Given the high degree of clinical overlap between DM2 and DM1, and the fact that DM1 is caused by expanded CTG repeats in the DMPK gene, it is now established that the expanded CTG and CCTG repeats drive much of the disease symptomatology, despite the mutation occurring on two different genes. The repeats in both diseases are transcribed into an abnormal messenger RNA (mRNA) molecule, which binds and sequesters other proteins, such as the muscleblind-like protein (MB). MB normally regulates the splicing of mRNAs that encode proteins critical for skeletal, cardiac, and nervous system function (Pascual et al, Differentiation, 2006). The functional loss of MB results in many of the abnormalities observed in both DM1 and DM2. Nonetheless, some key differences do exist between the inheritance patterns of DM1 and DM2. For example, in DM2, there is no strong correlation between repeat length and severity of disease, which is a key feature of DM1. Moreover, transmission of DM2 to the next generation typically does not show anticipation. Taken together, this means the disease severity does not increase from generation to generation and overall phenotype among DM2 patients is difficult to predict.
Standard of Care
Absolute diagnosis of DM2 is based on genetic testing for CCTG nucleotide repeats in the CNBP gene. Typically, this is only ordered after DM1 is ruled out. Much like DM1, management of the condition is purely symptomatic. Interventions are aimed at increasing function and maintaining independence, while also preventing adverse outcomes. Particular emphasis is placed on management of muscle pain, which may be achieved with a number of pharmacologic agents. Stimulants may also be prescribed to address sleep issues. The potential for fatal cardiac complications also warrant close monitoring and/or intervention by cardiac devices.

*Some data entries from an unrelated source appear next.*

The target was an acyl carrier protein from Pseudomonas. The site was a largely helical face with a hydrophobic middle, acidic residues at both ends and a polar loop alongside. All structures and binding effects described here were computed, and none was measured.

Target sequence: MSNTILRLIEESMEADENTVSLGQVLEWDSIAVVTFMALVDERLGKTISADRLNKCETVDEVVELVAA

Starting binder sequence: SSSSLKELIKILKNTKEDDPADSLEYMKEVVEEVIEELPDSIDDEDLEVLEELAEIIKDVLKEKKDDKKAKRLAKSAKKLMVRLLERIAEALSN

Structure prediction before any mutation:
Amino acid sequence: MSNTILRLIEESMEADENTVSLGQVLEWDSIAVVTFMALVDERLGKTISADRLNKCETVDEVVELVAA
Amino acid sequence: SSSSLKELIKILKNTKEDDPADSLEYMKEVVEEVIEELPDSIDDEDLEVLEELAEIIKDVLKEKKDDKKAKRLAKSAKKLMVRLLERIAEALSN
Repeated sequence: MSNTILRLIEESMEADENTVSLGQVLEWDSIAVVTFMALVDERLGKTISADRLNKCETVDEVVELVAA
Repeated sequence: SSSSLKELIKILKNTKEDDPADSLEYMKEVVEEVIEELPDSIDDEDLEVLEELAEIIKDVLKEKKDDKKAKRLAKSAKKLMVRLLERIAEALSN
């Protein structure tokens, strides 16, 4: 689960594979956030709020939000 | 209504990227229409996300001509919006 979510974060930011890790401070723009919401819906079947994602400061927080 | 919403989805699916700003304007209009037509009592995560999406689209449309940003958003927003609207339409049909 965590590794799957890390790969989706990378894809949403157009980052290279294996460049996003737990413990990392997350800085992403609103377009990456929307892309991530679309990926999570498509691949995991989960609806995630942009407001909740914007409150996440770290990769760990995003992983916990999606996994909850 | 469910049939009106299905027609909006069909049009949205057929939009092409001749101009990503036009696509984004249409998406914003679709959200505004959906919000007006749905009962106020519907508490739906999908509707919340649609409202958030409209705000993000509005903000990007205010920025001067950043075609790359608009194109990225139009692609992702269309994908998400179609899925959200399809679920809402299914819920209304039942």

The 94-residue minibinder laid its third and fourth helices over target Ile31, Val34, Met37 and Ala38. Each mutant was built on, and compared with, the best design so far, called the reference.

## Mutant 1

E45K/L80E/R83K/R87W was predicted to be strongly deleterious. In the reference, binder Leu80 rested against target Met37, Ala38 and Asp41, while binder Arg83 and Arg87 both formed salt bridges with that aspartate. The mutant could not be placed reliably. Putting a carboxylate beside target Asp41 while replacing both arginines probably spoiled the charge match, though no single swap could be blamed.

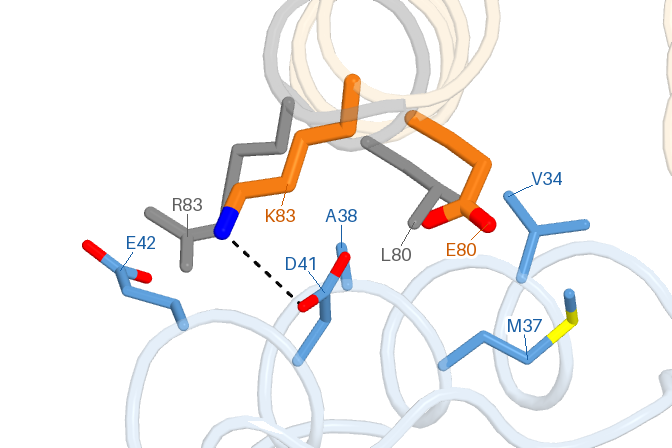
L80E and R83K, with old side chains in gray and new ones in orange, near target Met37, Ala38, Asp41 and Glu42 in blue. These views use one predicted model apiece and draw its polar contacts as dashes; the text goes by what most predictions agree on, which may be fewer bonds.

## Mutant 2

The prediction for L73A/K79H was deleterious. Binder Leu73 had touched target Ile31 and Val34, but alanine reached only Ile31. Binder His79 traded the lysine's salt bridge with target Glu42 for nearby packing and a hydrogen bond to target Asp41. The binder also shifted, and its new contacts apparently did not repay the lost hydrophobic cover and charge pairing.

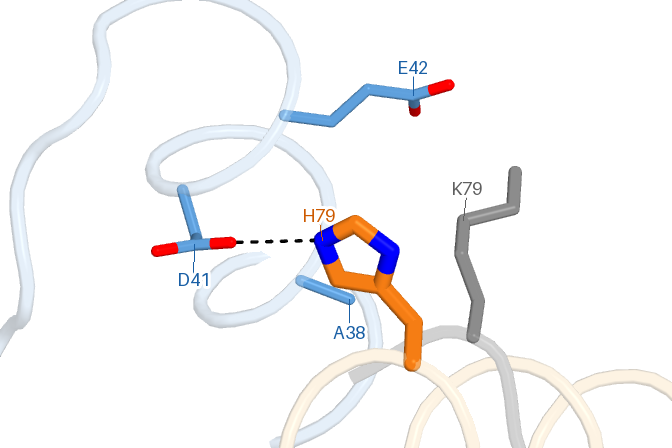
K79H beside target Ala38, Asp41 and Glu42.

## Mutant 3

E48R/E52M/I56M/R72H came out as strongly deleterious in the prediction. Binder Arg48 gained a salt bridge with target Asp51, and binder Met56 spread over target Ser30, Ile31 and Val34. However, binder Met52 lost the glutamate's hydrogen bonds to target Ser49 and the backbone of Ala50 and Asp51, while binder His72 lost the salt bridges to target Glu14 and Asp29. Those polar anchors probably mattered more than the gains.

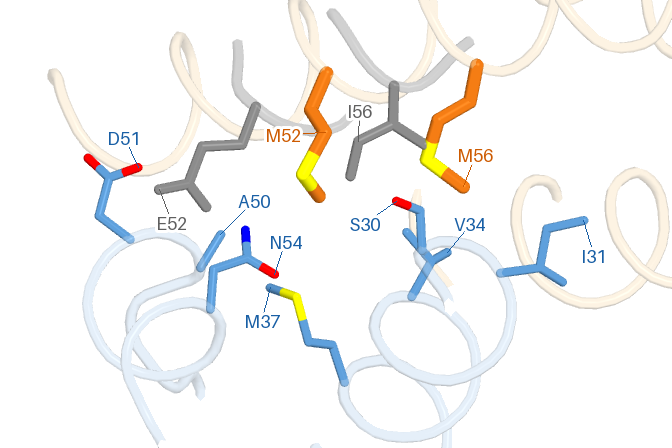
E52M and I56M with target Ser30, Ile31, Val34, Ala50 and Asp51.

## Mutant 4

No intervention currently exists to slow the progression of DM2. Affected individuals are considerably impaired with a substantial burden placed on their quality of life. Furthermore, the number of individuals with DM2 is likely significantly underestimated. This means tens of thousands of individuals suffering from both DM1 and DM2 in the U.S. are receiving suboptimal and costly care that does nothing to prevent worsening of their symptoms. There is a clear unmet need for disease-modifying therapies for both conditions.